_EXERCISE DESCRIPTION_:
The expected output is each line in the data below that includes the string "light".

(Records from a collection)
******************************
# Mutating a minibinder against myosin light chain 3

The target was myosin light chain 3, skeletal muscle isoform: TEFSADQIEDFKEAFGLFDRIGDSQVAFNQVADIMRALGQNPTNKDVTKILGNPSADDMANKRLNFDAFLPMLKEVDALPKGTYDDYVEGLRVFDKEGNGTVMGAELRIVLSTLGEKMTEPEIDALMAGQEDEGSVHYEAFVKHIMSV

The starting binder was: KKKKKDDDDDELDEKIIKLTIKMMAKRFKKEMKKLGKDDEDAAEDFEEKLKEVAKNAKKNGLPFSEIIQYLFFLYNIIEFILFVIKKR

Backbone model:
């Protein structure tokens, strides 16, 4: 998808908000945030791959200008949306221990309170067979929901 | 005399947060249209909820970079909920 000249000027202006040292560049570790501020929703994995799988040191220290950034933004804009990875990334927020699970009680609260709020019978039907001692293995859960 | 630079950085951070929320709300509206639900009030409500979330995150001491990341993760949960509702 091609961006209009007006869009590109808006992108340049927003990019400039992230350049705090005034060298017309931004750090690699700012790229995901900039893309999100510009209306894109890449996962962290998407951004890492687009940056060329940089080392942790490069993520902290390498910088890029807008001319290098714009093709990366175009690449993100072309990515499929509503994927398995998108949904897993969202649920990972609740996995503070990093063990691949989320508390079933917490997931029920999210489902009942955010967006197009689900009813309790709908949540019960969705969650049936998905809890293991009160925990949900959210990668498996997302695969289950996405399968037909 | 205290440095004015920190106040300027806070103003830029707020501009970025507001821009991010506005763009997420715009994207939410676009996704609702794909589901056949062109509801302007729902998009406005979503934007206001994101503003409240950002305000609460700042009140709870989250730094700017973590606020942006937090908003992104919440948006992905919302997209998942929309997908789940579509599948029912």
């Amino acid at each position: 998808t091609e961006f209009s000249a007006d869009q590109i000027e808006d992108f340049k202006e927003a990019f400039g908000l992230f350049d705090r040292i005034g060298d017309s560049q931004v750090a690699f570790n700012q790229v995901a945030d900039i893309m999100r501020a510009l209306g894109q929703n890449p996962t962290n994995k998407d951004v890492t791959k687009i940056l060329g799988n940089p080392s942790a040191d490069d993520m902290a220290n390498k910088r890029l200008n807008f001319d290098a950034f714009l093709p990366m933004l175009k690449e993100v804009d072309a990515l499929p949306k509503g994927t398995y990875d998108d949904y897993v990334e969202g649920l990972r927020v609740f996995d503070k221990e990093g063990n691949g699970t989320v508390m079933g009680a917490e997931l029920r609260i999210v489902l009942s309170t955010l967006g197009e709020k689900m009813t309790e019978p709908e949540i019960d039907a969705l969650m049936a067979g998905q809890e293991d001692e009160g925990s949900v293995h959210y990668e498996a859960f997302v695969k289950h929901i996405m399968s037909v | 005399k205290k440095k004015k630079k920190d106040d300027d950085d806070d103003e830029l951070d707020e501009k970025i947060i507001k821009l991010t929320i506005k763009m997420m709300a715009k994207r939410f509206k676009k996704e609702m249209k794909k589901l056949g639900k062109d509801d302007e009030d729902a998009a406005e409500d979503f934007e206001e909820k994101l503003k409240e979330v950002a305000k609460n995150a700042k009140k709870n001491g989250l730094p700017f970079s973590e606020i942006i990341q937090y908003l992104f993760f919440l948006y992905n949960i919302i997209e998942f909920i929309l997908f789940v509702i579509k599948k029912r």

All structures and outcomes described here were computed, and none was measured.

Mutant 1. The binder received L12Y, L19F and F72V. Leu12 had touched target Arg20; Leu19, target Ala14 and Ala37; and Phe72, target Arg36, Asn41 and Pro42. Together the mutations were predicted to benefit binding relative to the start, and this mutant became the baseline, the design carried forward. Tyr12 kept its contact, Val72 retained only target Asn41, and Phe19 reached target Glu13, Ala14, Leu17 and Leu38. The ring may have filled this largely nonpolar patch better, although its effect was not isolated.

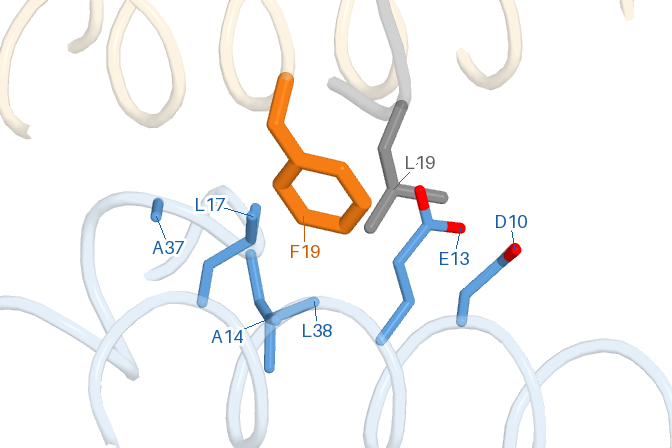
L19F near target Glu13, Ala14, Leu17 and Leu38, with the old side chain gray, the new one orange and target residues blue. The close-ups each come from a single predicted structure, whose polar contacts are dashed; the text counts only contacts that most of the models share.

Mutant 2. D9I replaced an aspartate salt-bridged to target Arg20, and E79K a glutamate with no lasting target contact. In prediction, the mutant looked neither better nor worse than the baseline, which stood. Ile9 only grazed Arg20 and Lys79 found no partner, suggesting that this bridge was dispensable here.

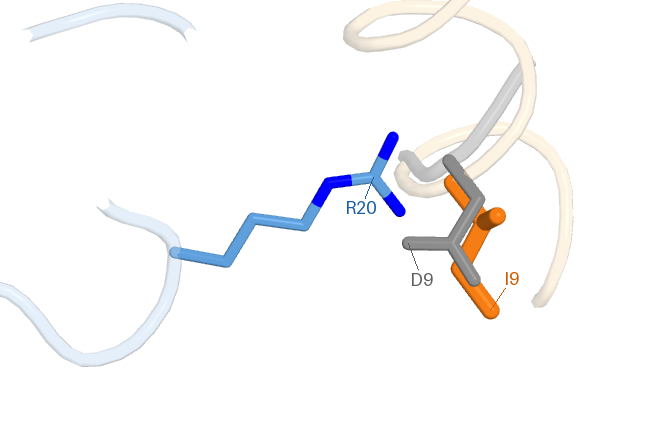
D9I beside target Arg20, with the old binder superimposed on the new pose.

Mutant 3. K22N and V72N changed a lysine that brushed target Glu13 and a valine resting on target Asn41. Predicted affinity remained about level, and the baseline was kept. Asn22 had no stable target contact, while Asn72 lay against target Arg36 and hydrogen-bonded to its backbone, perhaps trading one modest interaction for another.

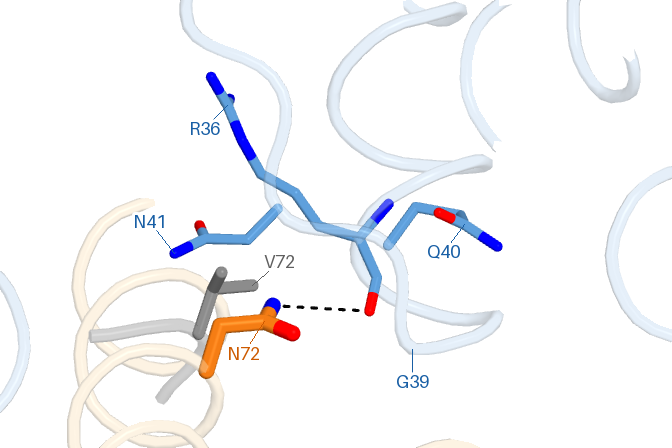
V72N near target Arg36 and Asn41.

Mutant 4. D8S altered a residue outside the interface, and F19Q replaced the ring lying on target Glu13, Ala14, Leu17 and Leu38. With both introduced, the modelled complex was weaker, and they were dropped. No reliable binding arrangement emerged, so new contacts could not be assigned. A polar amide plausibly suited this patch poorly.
******************************
_ANSWER SECTION_:
# Mutating a minibinder against myosin light chain 3
The target was myosin light chain 3, skeletal muscle isoform: TEFSADQIEDFKEAFGLFDRIGDSQVAFNQVADIMRALGQNPTNKDVTKILGNPSADDMANKRLNFDAFLPMLKEVDALPKGTYDDYVEGLRVFDKEGNGTVMGAELRIVLSTLGEKMTEPEIDALMAGQEDEGSVHYEAFVKHIMSV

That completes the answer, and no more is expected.